Las “encomiendas” donde los “indios”, los negros y los españoles más pobres o heréticos pagaban con su vida y su trabajo en condiciones brutales el ascenso al cielo, asegurado por las Bulas papales, de los señores de la América española. No es de extrañar que el 12 de Octubre constituya, también, un festejo intragable para muchos latinoamericanos.
Las últimas décadas han visto la reemergencia de las culturas y los movimientos sociales de los pueblos originarios de América Latina (¿diríamos mejor de Abya Yala?). Los “indoamericanos”, tras siglos de explotación, ninguneo, y brutal genocidio, han conseguido nombrar presidentes, levantar sindicatos campesinos, reivindicar sus símbolos y sus lenguas. Los antiguos esclavos negros, también, han salido a la calle en el Norte y en el Sur de América para hacer valer su fuerza y sus propios mitos. América es un gran crisol hecho del dolor y la explotación más insondable. Es un continente mestizo, efervescente, pleno de una riqueza humana que compite en complejidad con la inimaginable biodiversidad que puebla sus florestas. Con los conquistadores vinieron sus ladrones, sus herejes, sus mendigos, sus pobres. También vinieron, a la fuerza, los esclavos. Bajo las ominosas botas de los señores, los pueblos originarios se mezclaron, resistieron, aguantaron, conservaron sus tradiciones y sus formas propias de vida en la clandestinidad o en los márgenes de “quilombos”, claros de selva o macizos peñascosos.
La América de todos y todas, no puede reducirse a la “Hispanidad”, como el Mediterráneo no puede reducirse a la “Ciudad Eterna”. América Latina haría bien en convertirse en Patria Grande, hecha de pueblos autónomos y libres. Revisitar las tradiciones comunales y libertarias de los pueblos originarios y tomar conciencia de que su diversidad es la clave posible de una fuerza potencial que puede cambiar el mundo. A condición de deshacerse, por fin, de los señores de todo pelaje e idioma que pretenden dictarle sus órdenes mediante la billetera, el Cuerpo de Marines y la docta superioridad académica.

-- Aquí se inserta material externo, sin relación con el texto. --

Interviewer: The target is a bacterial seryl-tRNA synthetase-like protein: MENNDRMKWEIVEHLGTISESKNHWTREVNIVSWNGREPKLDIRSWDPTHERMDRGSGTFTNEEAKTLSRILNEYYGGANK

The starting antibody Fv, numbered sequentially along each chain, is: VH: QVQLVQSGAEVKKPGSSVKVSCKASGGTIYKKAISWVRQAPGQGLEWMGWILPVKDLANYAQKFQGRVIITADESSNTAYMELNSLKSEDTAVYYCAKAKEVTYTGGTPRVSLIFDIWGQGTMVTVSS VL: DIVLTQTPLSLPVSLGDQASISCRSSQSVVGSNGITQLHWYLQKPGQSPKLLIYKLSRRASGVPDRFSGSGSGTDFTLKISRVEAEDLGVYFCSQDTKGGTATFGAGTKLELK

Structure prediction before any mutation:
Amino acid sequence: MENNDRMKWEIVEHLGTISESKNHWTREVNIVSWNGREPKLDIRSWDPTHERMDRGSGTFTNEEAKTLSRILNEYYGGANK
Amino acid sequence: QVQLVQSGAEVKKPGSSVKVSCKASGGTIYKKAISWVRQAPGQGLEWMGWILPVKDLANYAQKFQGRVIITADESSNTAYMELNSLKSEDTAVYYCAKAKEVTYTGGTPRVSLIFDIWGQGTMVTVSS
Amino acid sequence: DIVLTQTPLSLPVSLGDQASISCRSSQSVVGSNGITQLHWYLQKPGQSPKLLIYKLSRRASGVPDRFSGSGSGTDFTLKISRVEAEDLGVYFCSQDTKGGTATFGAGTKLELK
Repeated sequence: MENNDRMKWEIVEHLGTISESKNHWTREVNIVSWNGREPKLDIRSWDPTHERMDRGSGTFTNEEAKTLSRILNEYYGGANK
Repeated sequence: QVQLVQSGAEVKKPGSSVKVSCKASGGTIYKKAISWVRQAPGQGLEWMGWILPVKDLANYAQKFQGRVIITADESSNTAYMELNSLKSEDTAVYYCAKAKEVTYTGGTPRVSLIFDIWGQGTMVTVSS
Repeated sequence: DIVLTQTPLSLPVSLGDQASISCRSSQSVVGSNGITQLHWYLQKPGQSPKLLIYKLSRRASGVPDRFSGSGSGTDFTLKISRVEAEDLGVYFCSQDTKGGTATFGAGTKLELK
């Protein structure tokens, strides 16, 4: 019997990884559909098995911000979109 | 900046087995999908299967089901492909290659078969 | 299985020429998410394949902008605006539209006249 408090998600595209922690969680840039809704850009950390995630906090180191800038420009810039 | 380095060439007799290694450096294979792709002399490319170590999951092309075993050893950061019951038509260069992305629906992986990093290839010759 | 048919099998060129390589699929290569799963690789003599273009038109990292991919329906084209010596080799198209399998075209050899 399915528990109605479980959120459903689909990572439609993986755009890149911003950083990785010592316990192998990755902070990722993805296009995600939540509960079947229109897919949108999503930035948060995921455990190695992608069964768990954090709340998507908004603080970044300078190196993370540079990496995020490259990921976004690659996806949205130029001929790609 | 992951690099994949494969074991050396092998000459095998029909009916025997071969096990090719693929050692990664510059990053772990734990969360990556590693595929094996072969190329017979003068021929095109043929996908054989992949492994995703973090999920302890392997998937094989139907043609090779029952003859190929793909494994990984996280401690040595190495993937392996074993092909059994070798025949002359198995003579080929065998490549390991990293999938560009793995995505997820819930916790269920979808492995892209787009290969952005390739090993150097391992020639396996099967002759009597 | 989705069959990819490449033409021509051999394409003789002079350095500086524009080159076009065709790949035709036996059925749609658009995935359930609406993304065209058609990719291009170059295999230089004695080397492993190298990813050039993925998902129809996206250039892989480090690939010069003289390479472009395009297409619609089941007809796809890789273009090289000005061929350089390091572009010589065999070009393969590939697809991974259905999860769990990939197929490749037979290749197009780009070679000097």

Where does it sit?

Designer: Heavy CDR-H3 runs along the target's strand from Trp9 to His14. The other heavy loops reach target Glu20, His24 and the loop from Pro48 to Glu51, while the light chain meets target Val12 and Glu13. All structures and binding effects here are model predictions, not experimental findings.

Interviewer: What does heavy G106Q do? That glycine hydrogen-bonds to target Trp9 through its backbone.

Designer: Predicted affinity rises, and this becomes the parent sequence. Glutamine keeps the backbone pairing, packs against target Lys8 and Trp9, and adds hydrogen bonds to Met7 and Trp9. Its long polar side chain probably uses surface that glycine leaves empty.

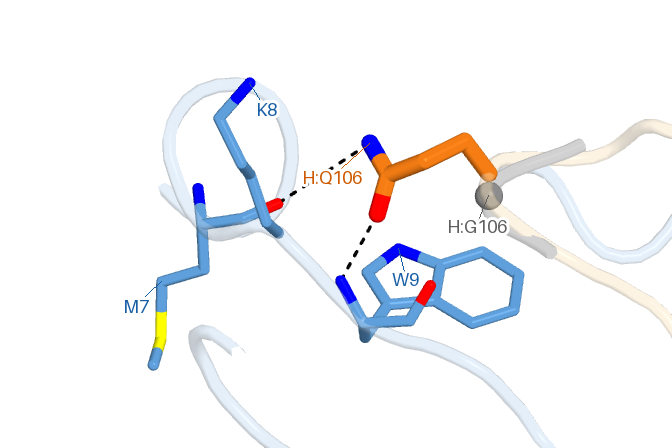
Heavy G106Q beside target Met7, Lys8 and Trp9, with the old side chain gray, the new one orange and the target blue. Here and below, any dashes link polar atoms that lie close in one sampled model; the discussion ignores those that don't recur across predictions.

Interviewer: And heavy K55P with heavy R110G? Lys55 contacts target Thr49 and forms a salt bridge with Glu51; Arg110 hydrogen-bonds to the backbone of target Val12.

América Latina fue y es la gran plantación. Y España el cortijo en el que los señoritos siguen divirtiéndose y repartiéndose el botín, bajo el cetro real. La Hispanidad es, o debería ser, otra cosa. Si hay algo universal y valido en nuestra cultura es la imagen quijotesca del que cabalga contra los molinos, la miliciana que defiende Madrid contra los fascistas, el comunero que lucha en Villalar.

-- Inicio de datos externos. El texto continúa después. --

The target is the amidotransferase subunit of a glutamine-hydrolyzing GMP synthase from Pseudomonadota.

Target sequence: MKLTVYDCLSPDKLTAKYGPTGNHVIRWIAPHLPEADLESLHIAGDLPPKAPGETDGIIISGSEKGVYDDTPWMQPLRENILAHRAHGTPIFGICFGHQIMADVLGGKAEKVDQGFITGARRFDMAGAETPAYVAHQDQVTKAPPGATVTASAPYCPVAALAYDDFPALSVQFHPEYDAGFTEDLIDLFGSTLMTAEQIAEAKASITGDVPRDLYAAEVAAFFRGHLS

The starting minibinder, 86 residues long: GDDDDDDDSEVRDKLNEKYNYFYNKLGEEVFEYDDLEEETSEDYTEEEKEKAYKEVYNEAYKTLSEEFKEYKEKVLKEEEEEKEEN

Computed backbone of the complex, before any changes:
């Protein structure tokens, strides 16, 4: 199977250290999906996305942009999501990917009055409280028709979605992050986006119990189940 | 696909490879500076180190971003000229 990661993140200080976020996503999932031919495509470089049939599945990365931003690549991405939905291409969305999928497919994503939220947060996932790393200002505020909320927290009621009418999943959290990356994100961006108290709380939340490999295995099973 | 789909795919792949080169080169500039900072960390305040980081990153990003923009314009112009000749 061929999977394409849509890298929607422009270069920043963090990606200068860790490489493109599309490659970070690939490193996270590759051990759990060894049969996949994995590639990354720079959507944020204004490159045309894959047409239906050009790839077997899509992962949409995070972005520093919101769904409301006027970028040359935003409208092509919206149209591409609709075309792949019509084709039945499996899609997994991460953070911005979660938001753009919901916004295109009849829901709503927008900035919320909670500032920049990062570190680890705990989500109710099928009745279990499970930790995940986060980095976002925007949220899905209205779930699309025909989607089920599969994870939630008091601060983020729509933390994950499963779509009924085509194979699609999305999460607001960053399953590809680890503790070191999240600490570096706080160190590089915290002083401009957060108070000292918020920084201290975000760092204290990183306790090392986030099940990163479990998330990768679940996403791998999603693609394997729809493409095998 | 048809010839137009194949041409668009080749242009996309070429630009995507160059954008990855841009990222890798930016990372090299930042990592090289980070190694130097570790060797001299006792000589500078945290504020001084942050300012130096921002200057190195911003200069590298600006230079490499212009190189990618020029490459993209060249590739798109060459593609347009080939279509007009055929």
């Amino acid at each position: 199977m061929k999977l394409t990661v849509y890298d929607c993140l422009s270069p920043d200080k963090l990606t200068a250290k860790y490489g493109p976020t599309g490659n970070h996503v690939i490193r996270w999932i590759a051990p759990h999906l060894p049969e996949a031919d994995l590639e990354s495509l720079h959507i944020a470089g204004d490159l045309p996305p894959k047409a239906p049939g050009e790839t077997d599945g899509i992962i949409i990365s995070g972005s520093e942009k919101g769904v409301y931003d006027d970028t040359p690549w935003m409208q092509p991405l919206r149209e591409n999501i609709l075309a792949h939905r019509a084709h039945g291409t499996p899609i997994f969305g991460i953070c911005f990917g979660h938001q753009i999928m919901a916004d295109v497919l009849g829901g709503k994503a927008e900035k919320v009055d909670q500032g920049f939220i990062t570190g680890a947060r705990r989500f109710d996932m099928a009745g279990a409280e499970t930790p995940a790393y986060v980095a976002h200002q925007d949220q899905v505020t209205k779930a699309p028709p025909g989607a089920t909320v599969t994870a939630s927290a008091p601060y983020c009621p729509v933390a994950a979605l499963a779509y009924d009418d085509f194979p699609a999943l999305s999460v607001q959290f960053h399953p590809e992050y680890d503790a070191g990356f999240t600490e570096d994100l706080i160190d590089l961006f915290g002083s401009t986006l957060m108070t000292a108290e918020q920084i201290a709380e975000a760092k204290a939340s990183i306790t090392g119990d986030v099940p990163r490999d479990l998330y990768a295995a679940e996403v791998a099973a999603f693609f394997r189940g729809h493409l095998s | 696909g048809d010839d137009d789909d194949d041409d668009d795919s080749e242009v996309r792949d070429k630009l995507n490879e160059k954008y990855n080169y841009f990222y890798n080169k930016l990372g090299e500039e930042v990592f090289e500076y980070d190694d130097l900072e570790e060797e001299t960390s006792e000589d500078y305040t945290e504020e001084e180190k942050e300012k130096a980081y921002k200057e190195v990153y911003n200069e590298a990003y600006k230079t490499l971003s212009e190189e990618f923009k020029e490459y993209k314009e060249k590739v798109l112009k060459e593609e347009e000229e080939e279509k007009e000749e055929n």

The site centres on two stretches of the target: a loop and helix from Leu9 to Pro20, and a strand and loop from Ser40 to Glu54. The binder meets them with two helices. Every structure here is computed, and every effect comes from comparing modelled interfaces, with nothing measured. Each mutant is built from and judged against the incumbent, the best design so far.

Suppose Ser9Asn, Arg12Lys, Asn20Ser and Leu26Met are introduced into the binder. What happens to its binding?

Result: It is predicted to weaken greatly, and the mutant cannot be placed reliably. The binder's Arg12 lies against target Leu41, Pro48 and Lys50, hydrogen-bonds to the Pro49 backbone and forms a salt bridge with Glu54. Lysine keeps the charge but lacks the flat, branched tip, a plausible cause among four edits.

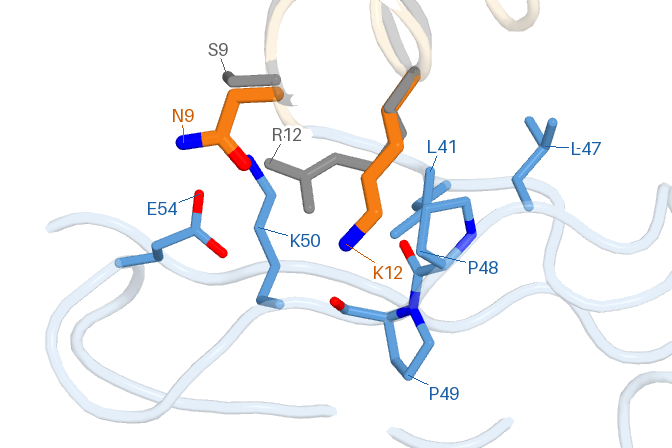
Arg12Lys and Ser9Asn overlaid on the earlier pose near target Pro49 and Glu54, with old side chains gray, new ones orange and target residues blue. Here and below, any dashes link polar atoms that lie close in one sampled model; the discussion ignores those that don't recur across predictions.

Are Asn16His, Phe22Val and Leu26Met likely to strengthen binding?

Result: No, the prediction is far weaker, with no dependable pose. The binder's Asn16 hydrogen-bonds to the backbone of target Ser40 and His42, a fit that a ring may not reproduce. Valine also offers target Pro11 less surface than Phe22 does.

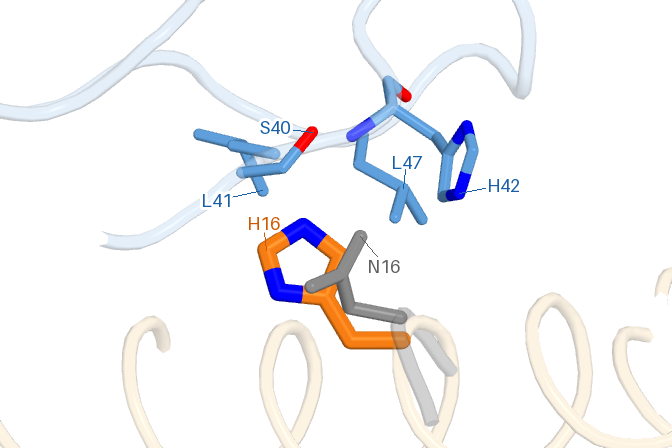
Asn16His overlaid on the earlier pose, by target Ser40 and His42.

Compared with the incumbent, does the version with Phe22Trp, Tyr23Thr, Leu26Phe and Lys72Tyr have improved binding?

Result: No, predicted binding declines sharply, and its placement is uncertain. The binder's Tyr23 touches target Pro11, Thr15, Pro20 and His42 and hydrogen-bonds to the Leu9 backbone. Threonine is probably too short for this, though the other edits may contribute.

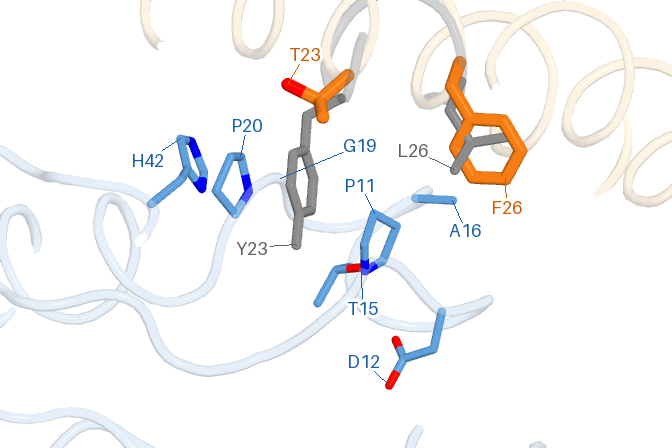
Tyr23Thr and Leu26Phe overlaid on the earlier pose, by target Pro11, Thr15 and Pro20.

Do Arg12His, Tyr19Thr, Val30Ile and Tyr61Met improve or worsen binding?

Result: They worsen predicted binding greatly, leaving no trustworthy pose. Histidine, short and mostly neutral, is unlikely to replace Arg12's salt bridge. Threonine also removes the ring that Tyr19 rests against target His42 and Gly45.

Alguien que lucha contra los molinos y el oprobio, en nombre sus mejores sueños, como Túpac Amaru lucha contra el Imperio, como los indígenas ecuatorianos levantan su propio octubre de esperanza, como Toussaint Louverture hace a los negros alzarse contra la opresión.
No celebremos el Imperio y a los señores, celebremos la constante, insistente, indoblegable, esperanza de los pueblos que se le opone y engendra mundos nuevos.